Renungan Harian Hari Ini 13 Januari 2023, Bacaan Injil Markus 2:1-12

Bacaan I: Ibr. 4:1-5.11; Mazmur: 78:3.4bc.6c-7.8; R:7c; PEKAN BIASA I (H) St.Hilarius;

Selang beberapa hari sesudah Yesus datang ke Kapernaum, tersiarlah kabar, bahwa Ia ada di rumah. Maka datanglah orang-orang berkerumun sehingga tidak ada lagi tempat, bahkan di muka pintu pun tidak. Sementara Ia memberitakan firman kepada mereka, ada orang-orang datang membawa kepada-Nya seorang lumpuh, digotong oleh empat orang. Tetapi mereka tidak dapat membawanya kepada-Nya karena orang banyak itu, lalu mereka membuka atap yang di atas-Nya, sesudah terbuka mereka menurunkan tilam, tempat orang lumpuh itu terbaring.
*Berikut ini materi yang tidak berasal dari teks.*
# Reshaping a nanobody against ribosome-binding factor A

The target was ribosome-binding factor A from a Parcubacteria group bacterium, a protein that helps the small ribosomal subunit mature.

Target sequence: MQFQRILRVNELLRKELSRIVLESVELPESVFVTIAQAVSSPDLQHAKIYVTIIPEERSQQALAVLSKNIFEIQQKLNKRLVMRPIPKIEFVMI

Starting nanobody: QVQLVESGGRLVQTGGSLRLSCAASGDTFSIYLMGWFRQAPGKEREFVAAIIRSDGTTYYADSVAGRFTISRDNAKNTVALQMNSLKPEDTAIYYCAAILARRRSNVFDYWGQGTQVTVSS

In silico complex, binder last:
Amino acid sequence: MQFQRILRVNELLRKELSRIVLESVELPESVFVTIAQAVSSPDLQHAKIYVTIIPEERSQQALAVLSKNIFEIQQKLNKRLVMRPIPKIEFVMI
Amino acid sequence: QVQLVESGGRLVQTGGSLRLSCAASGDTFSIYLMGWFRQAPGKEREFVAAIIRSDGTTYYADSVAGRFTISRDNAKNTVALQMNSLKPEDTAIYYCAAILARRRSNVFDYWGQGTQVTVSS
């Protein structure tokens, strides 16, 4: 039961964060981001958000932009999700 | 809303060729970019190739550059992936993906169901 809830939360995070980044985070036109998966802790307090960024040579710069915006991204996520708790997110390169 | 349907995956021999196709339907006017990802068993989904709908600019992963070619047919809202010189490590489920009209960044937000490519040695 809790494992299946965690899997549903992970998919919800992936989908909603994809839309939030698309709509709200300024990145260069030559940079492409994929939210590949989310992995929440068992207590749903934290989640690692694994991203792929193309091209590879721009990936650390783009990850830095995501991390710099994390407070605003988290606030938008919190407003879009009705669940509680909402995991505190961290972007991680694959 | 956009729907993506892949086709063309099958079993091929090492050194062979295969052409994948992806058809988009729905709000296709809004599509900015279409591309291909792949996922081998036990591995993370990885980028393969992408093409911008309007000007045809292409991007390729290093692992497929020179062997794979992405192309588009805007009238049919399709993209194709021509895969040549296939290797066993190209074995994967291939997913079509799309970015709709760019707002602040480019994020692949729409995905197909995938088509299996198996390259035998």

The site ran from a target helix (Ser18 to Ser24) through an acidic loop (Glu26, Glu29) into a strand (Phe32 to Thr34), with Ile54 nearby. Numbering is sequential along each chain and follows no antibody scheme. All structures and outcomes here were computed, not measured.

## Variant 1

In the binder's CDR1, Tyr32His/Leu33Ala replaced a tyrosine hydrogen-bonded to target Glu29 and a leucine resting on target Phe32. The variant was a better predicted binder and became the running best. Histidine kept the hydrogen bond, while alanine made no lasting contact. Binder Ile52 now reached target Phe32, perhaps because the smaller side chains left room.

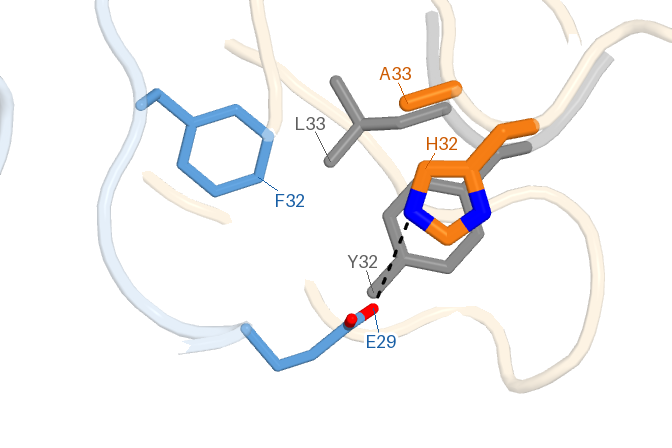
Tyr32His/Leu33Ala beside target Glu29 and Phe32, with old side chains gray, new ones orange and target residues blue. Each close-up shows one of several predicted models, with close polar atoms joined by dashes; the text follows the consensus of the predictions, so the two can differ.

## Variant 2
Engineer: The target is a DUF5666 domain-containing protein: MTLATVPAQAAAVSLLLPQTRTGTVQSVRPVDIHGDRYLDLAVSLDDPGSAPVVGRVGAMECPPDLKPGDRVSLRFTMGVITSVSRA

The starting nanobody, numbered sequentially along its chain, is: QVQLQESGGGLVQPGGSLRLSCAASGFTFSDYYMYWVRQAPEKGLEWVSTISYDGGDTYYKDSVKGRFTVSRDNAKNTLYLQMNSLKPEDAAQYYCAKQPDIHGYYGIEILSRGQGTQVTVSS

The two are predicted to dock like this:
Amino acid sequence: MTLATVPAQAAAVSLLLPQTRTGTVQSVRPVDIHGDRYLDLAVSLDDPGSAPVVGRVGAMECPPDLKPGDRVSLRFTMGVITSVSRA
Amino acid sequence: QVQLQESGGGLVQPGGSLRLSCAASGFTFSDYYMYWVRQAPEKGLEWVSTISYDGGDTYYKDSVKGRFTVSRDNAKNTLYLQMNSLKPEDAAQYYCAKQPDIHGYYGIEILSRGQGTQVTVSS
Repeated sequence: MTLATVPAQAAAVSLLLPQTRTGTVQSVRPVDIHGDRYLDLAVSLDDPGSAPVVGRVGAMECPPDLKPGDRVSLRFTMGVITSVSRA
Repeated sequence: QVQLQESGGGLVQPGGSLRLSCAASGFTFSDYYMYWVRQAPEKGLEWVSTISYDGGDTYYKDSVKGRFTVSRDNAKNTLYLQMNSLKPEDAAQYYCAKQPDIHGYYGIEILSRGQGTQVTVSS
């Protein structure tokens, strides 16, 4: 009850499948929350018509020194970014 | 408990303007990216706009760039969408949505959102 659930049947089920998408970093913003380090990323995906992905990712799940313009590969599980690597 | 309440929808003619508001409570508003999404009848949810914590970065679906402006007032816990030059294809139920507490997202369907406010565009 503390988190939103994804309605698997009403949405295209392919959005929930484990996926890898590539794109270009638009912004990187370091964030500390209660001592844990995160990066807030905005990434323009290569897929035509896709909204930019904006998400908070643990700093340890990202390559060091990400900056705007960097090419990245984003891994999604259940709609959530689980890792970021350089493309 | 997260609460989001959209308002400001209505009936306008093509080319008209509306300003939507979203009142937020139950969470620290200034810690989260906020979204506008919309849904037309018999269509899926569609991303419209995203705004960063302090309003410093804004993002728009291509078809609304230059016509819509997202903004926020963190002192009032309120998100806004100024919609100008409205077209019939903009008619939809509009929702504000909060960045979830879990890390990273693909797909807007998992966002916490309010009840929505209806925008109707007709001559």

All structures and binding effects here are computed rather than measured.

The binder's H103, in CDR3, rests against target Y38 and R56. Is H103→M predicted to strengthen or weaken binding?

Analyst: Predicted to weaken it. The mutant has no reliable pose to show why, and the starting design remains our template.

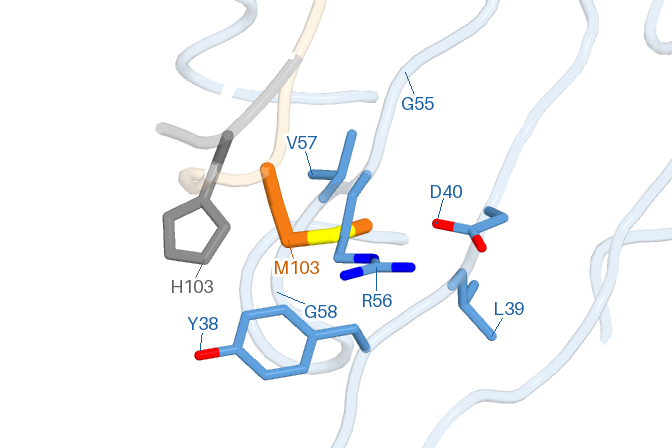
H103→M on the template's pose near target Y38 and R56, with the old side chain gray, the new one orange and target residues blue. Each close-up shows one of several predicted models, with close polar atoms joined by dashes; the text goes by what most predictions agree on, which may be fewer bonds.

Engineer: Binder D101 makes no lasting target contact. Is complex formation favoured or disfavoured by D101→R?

Ketika Yesus melihat iman mereka, berkatalah la kepada orang lumpuh itu: “Hai anak-Ku, dosamu sudah diampuni!” Tetapi di situ ada juga duduk beberapa ahli Taurat, mereka berpikir dalam hatinya: “Mengapa orang ini berkata begitu? Ia menghujat Allah. Siapa yang dapat mengampuni dosa selain dari pada Allah sendiri?” Tetapi Yesus segera mengetahui dalam hati-Nya, bahwa mereka berpikir demikian, lalu Ia berkata kepada mereka: “Mengapa kamu berpikir begitu dalam hatimu? Manakah lebih mudah, mengatakan kepada orang lumpuh ini:

Dosamu sudah diampuni, atau mengatakan: Bangunlah, angkatlah tilammu dan berjalan? Tetapi supaya kamu tahu, bahwa di dunia ini Anak Manusia berkuasa mengampuni dosa” -berkatalah Ia kepada orang lumpuh itu-: “Kepadamu Kukatakan, bangunlah, angkatlah tempat tidurmu dan pulanglah ke rumahmu!” Dan orang itu pun bangun, segera mengangkat tempat tidurnya dan pergi ke luar di hadapan orang-orang itu, sehingga mereka semua takjub lalu memuliakan Allah, katanya: “Yang begini belum pernah kita lihat.”

.

renungan harian hari ini

.

Renungan Harian Hari Ini 13 Januari 2023, Bacaan Injil

Sangat mengesankanlah empat orang yang menggotong seorang lumpuh dalam Bacaan Injil hari ini. Karena mereka, si lumpuh dapat bertemu dan disembuhkan oleh Yesus. Keempat orang ini sangat gigih dan kreatif. Mereka berusaha supaya si lumpuh bisa terbantu. Si lumpuh sendiri tidak bisa membantu dirinya untuk bertemu Yesus apalagi di tengah kerumunan yang padat. Usaha para penggotong yang gigih itu dengan mengatasi segala rintangan sungguh membuahkan hasil. Si lumpuh bisa sampai di hadapan Yesus.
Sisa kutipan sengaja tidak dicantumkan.